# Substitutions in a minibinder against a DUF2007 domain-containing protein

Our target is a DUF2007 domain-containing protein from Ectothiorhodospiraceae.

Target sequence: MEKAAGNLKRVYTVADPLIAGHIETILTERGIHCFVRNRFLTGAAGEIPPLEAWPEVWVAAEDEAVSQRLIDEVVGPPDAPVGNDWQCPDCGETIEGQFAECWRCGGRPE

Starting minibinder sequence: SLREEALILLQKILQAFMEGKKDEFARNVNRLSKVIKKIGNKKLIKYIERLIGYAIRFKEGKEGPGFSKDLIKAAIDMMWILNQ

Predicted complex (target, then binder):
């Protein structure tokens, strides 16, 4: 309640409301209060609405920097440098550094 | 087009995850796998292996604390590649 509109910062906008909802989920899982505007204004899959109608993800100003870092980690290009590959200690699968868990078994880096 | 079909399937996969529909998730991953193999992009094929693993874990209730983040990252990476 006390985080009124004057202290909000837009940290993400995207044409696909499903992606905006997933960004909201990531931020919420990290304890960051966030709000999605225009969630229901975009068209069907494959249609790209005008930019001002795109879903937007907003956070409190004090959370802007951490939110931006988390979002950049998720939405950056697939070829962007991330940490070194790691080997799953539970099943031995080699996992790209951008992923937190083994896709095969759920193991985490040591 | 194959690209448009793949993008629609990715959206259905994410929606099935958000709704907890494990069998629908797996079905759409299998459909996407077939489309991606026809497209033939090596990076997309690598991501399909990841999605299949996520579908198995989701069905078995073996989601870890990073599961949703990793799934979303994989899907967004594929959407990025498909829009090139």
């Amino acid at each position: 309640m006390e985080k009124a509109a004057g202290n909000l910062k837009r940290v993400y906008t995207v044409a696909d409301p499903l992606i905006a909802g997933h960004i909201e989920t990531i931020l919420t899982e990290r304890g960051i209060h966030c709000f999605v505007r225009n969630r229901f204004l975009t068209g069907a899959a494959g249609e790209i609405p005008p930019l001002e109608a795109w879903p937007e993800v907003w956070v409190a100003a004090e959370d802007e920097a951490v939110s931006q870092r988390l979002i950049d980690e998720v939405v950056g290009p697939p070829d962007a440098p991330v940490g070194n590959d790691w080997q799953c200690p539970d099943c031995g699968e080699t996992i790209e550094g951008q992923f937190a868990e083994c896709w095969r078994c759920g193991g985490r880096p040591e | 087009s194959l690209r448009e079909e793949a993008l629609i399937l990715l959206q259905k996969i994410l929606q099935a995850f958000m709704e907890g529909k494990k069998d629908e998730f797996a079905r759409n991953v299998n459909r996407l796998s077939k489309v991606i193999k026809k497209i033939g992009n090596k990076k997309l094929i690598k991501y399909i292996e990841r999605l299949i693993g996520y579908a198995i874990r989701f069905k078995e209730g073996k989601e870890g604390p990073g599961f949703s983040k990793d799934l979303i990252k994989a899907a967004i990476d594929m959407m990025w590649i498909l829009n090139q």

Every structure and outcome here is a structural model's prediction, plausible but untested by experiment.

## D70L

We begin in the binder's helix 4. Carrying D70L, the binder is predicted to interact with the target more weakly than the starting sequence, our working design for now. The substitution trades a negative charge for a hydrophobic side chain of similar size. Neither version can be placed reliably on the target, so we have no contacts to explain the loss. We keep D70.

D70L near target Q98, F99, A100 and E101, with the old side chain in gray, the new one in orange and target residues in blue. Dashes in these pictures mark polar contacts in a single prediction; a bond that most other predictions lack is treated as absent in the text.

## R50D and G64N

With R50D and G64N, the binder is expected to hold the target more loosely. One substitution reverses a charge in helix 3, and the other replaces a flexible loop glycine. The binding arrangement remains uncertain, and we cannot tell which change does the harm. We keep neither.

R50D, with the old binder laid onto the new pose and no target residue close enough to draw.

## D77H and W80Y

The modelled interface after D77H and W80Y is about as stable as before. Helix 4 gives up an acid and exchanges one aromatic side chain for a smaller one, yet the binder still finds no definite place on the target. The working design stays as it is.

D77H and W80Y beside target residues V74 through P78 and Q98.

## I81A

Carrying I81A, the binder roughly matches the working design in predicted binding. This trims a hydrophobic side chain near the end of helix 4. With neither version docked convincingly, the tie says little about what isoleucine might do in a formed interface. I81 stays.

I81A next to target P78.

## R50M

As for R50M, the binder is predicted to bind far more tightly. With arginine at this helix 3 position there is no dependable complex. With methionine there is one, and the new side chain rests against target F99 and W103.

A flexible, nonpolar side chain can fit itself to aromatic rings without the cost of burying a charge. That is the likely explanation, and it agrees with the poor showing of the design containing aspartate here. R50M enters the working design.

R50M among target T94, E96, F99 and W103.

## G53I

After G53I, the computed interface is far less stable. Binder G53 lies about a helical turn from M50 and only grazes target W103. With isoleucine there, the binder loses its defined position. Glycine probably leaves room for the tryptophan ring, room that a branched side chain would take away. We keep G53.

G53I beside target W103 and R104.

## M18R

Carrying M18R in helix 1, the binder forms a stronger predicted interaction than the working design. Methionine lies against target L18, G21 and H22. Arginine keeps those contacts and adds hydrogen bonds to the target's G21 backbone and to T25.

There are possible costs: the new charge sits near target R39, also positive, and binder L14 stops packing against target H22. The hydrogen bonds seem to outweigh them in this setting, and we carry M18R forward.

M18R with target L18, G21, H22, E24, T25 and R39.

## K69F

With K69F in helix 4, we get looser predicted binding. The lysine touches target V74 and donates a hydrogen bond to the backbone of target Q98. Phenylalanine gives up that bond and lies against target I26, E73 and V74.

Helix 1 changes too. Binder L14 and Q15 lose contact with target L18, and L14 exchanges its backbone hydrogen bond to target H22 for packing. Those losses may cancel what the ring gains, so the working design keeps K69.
....
_What to do_:
Copy each line of the listing that includes "near".

_Result of this task_:
D70L near target Q98, F99, A100 and E101, with the old side chain in gray, the new one in orange and target residues in blue. Dashes in these pictures mark polar contacts in a single prediction; a bond that most other predictions lack is treated as absent in the text.
Carrying I81A, the binder roughly matches the working design in predicted binding. This trims a hydrophobic side chain near the end of helix 4. With neither version docked convincingly, the tie says little about what isoleucine might do in a formed interface. I81 stays.
There are possible costs: the new charge sits near target R39, also positive, and binder L14 stops packing against target H22. The hydrogen bonds seem to outweigh them in this setting, and we carry M18R forward.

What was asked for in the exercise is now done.